Many people need a Power of Attorney for a number of reasons. However, it is important to draw one up while you are in a healthy mental and physical state. It is also important to get the document authenticated so that it will be recognized by Thai authorities.

How to Create a Power of Attorney in Thailand

A Power of Attorney, also known as Prokura or e-prokura, gives an individual, legally named the principal, the ability to represent others in carrying out actions that require his authentic signature. A power of attorney can be general, which confers broad legal authority, or special, which grants specific deeds. Our firm can provide consultation and assistance in drafting a Power of Attorney, tailored to suit the circumstances of our clients.

In order for a power of attorney to be valid, it must be executed by the principal in accordance with applicable law and must be signed by both the principal and the agent before being witnessed by two witnesses or a notary public. If the signature is from outside Thailand, a certification from the embassy or consulate is required. Living Wills, regulated under Section 12 of the National Health Act of 2007, are another form of conditional power of attorney.

How to Transfer Property in Thailand with Power of Attorney

Under Thai law, a power of attorney can only be granted to individuals who are legally competent. This includes the person giving out the authority, known as the Principal or Grantor, and the person receiving it, called the Agent or Attorney-in-fact. It must also be notarized and bear duty stamps before it is valid for use. Our firm is experienced in drafting and notarizing power of attorneys that meet the strict requirements set by Thailand’s law.

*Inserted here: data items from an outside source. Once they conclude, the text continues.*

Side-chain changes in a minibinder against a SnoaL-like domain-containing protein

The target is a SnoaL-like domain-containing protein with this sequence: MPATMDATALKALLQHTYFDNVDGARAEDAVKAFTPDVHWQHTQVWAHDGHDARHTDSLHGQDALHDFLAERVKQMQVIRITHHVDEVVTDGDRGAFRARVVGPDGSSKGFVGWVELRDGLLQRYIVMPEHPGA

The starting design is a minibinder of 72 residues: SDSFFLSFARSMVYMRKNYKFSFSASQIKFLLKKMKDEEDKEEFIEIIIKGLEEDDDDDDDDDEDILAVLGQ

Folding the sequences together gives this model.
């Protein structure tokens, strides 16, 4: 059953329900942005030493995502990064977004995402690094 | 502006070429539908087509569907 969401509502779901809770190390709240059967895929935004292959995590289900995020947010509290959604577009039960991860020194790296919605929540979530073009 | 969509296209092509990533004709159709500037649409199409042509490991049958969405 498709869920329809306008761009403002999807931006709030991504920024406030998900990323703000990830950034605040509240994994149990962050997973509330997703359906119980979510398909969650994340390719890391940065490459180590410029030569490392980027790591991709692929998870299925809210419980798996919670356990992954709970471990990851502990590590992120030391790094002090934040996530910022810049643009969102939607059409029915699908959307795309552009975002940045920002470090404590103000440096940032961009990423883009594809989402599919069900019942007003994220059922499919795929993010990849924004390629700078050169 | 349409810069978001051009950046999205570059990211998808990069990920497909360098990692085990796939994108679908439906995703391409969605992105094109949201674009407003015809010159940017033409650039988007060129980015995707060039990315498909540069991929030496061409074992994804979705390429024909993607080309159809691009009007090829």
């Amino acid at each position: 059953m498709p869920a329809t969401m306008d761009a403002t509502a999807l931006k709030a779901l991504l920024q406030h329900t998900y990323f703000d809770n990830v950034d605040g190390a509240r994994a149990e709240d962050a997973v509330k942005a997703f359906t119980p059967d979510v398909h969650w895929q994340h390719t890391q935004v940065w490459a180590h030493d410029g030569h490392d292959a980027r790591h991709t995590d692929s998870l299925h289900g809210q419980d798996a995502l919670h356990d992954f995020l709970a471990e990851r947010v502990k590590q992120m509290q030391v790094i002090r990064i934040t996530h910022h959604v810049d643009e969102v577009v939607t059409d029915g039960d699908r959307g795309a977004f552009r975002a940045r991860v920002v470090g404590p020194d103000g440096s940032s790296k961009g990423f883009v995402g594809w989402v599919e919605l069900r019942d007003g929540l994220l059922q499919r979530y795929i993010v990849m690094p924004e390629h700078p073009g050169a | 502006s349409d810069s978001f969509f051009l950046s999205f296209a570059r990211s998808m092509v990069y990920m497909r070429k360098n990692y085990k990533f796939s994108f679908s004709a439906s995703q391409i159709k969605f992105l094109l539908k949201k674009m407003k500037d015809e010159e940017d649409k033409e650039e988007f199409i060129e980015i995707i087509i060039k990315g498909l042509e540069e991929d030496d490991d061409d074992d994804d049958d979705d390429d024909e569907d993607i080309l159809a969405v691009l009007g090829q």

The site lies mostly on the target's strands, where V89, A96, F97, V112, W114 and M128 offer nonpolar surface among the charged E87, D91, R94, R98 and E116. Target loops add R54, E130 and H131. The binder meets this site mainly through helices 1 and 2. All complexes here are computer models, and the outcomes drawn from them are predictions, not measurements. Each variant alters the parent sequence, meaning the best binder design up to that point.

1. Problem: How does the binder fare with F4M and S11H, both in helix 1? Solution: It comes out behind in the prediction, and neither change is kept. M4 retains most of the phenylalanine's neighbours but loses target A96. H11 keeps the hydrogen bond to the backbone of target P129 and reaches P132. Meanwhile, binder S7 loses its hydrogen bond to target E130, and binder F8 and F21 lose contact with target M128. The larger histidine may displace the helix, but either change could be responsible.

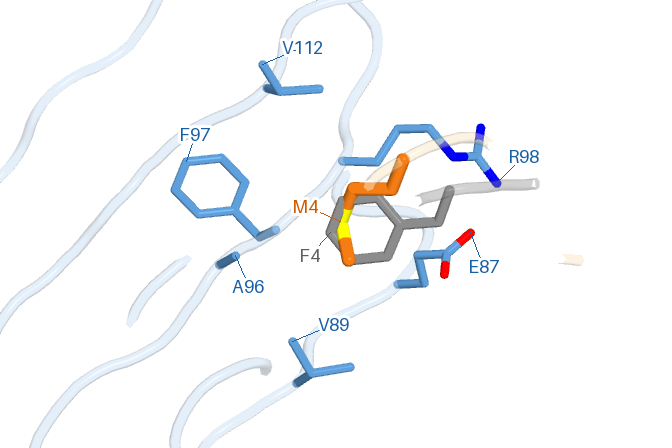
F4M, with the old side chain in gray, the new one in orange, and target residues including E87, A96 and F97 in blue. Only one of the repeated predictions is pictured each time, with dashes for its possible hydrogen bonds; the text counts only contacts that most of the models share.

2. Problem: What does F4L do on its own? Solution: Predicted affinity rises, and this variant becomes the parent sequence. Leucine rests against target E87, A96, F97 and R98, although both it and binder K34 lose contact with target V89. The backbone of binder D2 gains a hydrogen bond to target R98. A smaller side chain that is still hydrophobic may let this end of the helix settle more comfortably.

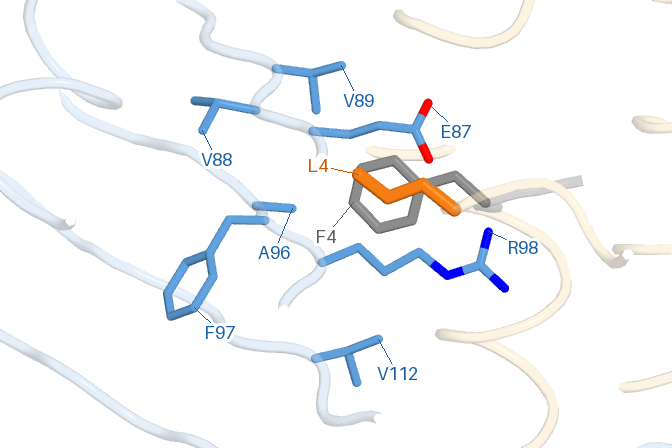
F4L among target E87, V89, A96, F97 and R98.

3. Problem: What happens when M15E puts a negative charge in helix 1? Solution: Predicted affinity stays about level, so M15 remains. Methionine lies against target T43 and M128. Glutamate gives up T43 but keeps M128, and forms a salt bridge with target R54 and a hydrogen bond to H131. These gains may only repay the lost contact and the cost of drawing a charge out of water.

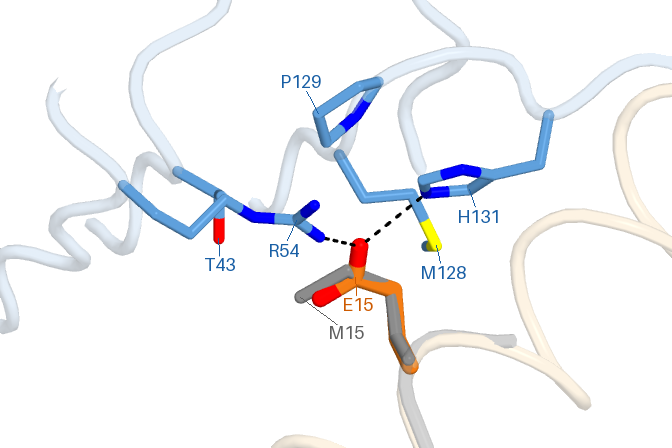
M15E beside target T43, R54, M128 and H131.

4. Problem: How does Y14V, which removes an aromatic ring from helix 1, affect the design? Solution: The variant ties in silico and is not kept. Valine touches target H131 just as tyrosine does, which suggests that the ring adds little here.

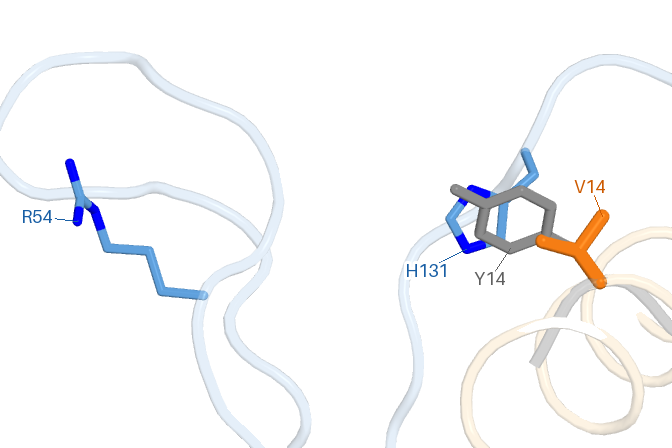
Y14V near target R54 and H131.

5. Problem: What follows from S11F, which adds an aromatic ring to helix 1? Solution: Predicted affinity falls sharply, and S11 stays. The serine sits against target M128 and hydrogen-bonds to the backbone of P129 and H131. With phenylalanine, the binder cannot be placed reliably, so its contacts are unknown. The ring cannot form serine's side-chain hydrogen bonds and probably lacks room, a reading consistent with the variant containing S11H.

For property buyers who are unable to complete the process of transferring ownership at the Land Office in person due to unforeseen circumstances, it is possible to make a Power of Attorney to allow someone else to do it on their behalf. This type of power of attorney must be certified by a lawyer (or, depending on the country of residence of the transferor, by a public notary or the local embassy). Siam Legal has offices strategically located throughout Thailand to provide this service to clients.

How to Transfer Property in Thailand without Power of Attorney

In Thailand, a Power of Attorney is an instrument that gives authority to one individual to act on another’s behalf. This type of document is typically used for a variety of activities, including real estate transactions. The person giving the power of attorney is known as the Grantor and the person receiving it is called the Agent or Attorney-in-Fact.

Foreigners cannot own land in Thailand but are permitted to buy structures and buildings built on leased lands. This must be done under two contracts: a lease agreement for the land and a sale and purchase contract for the house. Alternatively, a foreigner may acquire the right of superficies (land ownership) by submitting the appropriate documents to the Land Office.

This type of document follows strict standards and requires a complete understanding of the process. It can also be complicated because it must be presented to the Land Office alongside other required documents, such as a copy of the person’s Thai ID card and passport.